Entries taken from a collection
+===+

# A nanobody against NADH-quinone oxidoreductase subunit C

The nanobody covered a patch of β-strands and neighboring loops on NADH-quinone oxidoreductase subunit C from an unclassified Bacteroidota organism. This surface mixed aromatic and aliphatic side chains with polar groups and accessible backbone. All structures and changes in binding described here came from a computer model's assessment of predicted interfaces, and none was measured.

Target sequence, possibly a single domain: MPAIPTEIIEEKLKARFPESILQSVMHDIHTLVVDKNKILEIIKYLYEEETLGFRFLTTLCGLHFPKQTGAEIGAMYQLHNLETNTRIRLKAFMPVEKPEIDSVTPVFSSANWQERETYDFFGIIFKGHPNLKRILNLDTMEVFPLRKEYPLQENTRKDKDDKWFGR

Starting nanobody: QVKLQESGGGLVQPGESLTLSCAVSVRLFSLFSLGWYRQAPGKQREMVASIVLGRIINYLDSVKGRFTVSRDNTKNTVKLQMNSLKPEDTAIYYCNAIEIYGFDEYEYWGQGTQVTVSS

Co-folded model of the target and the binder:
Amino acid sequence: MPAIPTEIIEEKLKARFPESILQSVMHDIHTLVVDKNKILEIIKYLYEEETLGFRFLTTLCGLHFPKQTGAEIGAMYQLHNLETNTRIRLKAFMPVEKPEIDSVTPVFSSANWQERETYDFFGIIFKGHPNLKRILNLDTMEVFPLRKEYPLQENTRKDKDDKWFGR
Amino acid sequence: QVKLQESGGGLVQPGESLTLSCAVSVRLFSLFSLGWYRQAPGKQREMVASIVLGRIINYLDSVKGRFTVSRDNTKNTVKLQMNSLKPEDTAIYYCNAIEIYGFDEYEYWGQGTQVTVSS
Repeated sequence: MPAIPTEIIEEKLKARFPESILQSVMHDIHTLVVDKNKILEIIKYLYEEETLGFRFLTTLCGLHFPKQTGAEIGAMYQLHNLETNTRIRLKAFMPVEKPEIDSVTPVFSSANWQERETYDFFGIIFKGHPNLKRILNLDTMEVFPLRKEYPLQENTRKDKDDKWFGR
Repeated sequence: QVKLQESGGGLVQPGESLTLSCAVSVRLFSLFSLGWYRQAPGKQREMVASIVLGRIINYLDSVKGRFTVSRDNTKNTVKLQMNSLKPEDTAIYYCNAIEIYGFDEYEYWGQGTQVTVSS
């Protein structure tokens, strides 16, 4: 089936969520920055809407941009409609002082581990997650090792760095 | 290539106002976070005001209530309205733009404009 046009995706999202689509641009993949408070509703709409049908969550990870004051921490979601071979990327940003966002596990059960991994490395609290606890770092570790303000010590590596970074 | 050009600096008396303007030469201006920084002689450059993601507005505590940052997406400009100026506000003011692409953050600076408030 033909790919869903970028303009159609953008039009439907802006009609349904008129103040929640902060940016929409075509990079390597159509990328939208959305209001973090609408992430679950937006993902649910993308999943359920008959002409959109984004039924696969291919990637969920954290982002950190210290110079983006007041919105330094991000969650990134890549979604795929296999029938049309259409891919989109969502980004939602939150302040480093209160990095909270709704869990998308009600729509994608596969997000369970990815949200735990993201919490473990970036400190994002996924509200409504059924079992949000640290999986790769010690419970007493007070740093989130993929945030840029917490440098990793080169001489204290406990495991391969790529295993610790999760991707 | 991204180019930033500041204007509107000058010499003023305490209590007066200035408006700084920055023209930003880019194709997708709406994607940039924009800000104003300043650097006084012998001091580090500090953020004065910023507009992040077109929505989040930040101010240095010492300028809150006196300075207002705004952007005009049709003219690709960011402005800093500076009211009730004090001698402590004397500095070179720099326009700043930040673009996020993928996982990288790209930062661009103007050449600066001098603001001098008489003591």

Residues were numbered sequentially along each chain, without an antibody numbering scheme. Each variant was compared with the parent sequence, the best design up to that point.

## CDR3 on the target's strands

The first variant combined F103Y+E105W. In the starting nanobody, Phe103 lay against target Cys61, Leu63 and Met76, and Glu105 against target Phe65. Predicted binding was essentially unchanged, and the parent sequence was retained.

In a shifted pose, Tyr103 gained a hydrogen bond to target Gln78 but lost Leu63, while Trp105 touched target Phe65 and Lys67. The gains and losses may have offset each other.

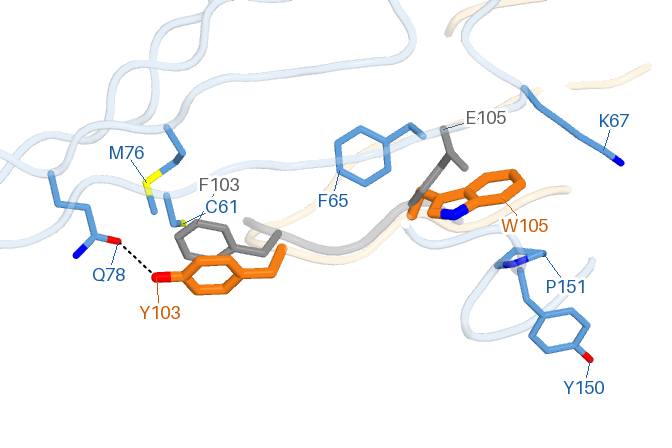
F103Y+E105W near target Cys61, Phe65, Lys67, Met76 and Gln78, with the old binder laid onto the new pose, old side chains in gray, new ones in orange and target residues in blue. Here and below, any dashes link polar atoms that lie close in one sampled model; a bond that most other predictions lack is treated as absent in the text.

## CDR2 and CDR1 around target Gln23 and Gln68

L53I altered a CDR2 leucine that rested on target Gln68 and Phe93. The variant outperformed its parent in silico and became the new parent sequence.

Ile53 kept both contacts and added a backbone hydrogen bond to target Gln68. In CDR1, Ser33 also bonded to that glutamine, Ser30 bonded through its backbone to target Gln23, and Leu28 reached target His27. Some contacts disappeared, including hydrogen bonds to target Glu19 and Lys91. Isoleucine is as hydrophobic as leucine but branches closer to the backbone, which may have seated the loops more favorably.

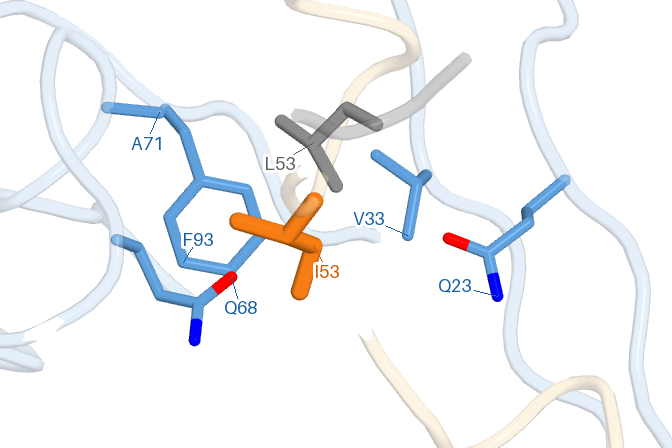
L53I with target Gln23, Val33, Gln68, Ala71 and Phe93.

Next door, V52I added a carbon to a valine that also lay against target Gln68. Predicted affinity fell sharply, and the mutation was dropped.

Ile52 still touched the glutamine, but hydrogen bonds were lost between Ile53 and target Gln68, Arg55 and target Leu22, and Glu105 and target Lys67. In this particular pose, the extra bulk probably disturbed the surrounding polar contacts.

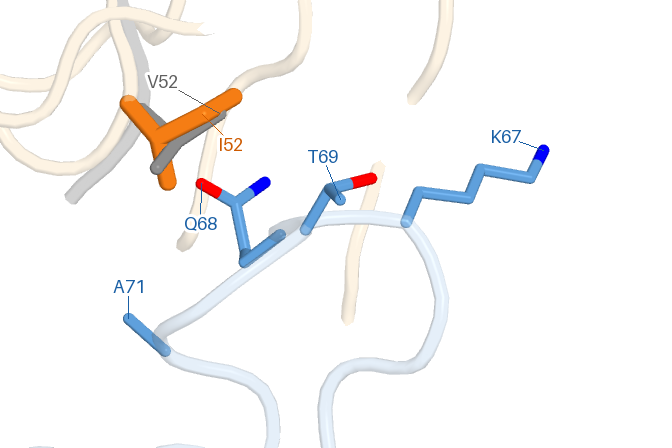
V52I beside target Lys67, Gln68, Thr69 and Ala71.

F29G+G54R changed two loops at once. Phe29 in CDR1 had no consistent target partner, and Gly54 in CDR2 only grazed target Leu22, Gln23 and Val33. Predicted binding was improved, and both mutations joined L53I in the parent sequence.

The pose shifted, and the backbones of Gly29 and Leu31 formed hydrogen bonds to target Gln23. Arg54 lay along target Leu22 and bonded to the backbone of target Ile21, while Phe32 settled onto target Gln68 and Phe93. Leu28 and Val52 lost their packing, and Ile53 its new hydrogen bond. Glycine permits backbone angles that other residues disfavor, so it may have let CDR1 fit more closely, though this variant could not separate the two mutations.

+===+

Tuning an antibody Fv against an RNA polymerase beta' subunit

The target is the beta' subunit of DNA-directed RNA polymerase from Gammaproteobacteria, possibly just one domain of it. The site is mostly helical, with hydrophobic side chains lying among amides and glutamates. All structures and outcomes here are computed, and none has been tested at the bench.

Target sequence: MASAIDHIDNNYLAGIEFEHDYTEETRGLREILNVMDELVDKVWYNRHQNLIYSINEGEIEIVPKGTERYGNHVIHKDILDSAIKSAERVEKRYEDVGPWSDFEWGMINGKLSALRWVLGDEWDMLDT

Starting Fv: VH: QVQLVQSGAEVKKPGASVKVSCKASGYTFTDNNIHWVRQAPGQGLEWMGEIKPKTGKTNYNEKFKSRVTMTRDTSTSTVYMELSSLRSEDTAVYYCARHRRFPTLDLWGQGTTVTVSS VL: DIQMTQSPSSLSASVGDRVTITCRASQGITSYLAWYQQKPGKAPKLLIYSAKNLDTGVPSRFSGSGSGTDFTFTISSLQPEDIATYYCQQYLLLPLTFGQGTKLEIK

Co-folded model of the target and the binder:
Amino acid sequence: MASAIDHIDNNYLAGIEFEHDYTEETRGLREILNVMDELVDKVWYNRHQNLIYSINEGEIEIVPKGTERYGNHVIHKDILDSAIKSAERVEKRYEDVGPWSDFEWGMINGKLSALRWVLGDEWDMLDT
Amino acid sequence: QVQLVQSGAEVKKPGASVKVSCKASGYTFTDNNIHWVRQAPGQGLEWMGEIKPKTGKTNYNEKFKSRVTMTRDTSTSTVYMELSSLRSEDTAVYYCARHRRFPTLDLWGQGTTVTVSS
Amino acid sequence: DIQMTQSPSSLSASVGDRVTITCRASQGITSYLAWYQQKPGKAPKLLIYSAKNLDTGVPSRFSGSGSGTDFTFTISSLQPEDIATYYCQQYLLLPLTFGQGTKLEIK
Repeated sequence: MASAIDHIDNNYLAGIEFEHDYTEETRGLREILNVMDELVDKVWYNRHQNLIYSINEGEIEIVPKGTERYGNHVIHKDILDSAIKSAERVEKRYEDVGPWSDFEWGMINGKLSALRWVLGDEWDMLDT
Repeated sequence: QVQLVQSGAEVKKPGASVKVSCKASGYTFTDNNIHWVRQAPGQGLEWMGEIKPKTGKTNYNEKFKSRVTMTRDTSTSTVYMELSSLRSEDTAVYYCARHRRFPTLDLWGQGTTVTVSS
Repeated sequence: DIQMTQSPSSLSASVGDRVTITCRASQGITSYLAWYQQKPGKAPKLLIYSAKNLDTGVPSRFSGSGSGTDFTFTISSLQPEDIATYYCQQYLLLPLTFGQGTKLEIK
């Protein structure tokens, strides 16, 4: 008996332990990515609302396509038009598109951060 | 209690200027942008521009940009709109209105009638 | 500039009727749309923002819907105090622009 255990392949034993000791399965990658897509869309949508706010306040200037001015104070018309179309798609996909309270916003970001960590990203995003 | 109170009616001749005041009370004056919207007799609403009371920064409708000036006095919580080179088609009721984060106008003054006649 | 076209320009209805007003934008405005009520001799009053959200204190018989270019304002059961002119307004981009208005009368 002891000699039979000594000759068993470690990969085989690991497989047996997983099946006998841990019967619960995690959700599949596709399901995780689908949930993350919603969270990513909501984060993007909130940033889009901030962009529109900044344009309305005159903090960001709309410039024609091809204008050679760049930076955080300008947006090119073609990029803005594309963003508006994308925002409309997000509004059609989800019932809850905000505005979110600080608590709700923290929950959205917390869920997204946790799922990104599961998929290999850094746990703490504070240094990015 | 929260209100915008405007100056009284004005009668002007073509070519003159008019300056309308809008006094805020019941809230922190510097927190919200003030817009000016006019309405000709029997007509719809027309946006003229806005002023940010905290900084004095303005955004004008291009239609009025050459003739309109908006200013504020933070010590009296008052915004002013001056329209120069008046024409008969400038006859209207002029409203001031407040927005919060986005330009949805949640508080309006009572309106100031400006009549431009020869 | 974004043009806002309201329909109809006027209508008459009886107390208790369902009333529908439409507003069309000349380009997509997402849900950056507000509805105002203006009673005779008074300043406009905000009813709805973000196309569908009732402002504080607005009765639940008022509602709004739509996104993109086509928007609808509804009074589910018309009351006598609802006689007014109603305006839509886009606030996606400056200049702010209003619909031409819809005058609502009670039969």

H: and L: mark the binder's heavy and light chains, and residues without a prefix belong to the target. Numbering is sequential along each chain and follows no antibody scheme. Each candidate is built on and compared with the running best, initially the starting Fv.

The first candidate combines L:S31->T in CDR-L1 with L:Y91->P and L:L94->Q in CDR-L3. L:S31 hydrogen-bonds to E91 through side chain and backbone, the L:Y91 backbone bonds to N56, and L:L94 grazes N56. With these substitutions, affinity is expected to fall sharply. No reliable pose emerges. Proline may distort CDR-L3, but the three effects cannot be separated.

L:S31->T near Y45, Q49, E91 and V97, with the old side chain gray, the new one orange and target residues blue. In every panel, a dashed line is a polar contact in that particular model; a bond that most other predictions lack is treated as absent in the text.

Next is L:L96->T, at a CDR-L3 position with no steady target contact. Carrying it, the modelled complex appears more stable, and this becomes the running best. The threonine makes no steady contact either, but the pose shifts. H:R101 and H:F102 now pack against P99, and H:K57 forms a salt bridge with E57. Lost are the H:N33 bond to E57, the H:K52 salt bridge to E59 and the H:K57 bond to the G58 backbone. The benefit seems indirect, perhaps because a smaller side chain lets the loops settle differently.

+===+

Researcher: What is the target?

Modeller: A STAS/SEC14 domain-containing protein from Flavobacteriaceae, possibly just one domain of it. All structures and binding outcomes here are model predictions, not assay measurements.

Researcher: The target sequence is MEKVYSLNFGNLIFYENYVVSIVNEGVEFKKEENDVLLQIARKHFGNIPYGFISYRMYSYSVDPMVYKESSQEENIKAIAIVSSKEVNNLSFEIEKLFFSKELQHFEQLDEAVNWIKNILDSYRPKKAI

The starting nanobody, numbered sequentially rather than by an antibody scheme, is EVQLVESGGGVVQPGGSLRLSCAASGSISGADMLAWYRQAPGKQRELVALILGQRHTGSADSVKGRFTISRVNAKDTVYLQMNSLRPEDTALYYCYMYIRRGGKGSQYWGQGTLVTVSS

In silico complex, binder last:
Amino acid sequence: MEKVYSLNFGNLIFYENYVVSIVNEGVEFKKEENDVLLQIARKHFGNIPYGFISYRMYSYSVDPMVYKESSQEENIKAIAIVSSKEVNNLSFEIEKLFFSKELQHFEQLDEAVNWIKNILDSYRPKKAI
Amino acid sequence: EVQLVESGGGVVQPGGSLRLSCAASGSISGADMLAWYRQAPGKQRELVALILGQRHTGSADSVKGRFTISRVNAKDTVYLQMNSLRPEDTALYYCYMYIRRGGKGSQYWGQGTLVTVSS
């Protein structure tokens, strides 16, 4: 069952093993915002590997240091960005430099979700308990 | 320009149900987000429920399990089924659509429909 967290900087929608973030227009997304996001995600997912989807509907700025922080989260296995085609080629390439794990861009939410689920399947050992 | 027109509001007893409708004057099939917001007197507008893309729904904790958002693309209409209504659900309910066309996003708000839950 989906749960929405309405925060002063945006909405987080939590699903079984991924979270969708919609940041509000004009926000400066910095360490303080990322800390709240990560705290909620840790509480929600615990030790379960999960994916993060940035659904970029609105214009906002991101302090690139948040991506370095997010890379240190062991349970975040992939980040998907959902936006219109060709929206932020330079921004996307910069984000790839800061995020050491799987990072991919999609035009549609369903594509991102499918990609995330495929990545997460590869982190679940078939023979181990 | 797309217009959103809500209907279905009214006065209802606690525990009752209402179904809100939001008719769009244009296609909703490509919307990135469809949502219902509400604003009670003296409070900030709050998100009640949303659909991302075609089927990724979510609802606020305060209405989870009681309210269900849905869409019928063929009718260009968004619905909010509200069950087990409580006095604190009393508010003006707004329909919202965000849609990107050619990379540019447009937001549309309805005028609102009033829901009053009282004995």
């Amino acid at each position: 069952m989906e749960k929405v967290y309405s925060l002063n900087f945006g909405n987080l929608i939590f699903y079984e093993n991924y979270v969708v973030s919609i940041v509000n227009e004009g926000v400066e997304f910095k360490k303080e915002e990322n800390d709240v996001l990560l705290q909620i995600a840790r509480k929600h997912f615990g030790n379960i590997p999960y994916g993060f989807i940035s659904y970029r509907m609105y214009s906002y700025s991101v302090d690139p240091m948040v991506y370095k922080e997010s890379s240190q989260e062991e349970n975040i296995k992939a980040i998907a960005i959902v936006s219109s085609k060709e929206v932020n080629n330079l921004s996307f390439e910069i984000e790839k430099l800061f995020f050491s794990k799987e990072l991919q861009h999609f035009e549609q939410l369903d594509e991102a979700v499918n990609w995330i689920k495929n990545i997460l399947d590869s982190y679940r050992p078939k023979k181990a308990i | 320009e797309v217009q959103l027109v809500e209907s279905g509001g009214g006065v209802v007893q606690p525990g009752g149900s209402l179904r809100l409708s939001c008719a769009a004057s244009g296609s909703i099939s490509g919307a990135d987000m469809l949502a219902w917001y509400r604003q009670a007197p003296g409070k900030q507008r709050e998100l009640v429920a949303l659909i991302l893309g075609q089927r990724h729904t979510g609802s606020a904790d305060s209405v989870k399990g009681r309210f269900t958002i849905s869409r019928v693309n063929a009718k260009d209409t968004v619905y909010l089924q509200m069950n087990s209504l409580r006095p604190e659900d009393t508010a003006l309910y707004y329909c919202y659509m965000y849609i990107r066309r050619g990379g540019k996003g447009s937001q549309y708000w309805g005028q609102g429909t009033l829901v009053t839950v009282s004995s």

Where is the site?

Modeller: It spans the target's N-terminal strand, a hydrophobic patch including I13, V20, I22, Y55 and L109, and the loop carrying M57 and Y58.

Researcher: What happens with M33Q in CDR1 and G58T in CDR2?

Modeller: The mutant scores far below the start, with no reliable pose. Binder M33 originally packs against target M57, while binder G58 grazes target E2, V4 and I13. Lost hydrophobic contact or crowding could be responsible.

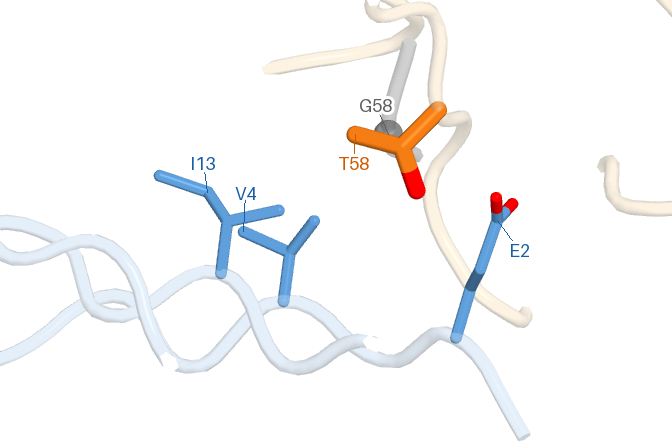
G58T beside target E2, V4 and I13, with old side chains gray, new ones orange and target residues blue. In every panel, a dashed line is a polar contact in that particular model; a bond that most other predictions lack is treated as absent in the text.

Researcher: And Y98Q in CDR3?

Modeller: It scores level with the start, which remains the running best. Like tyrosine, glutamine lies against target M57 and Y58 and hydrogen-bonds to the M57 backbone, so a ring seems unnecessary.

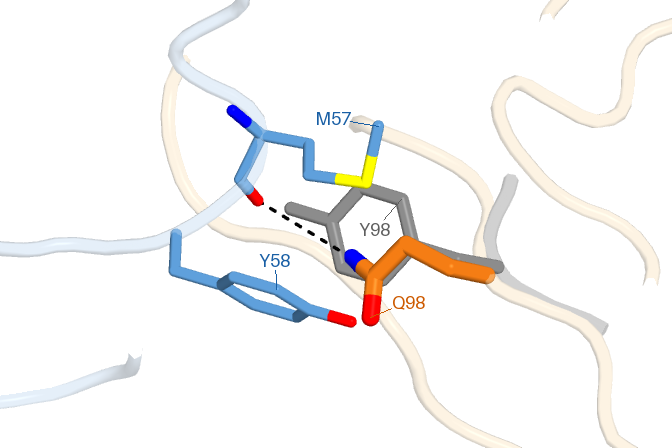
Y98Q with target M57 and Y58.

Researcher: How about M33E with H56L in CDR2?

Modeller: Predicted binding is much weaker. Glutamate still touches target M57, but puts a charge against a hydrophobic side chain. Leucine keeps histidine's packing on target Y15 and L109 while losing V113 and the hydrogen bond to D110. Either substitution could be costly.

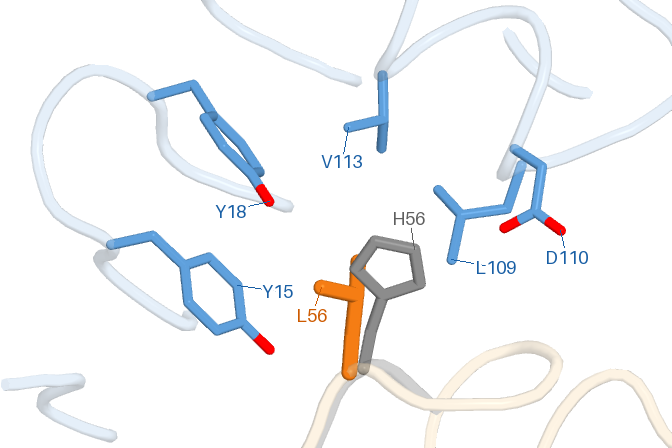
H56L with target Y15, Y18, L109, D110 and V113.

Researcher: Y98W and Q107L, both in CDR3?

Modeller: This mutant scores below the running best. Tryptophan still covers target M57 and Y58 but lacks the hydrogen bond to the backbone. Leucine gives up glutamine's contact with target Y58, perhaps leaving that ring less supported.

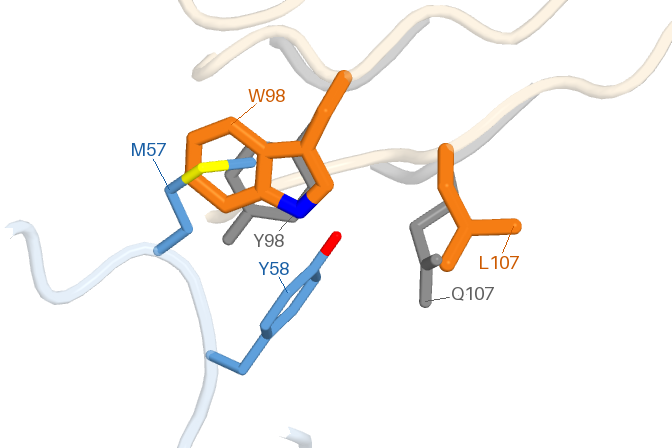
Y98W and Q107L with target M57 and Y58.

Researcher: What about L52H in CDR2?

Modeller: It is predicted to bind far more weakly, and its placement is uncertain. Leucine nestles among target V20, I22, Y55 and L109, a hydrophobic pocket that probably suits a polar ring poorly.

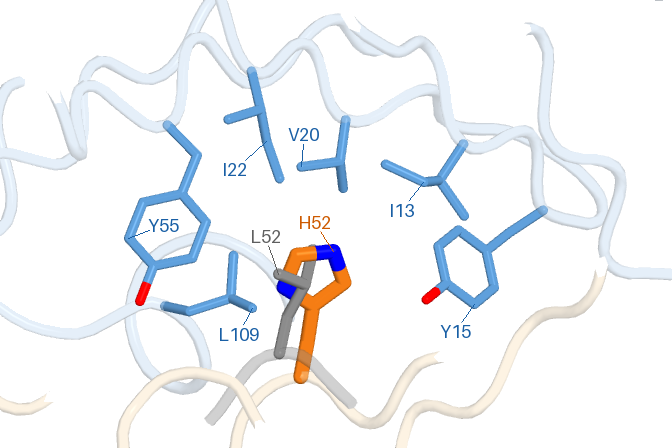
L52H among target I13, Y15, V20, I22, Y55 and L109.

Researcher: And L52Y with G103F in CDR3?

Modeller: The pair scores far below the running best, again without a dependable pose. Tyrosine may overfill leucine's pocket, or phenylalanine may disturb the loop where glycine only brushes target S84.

+===+

PROBLEM TO WORK ON: Above, find the line holding "L53I with target" and the line holding "V52I beside target". Print exactly those two lines and every line between them, but no pictures.

RESPONSE AREA:
L53I with target Gln23, Val33, Gln68, Ala71 and Phe93.

Next door, V52I added a carbon to a valine that also lay against target Gln68. Predicted affinity fell sharply, and the mutation was dropped.

Ile52 still touched the glutamine, but hydrogen bonds were lost between Ile53 and target Gln68, Arg55 and target Leu22, and Glu105 and target Lys67. In this particular pose, the extra bulk probably disturbed the surrounding polar contacts.

V52I beside target Lys67, Gln68, Thr69 and Ala71.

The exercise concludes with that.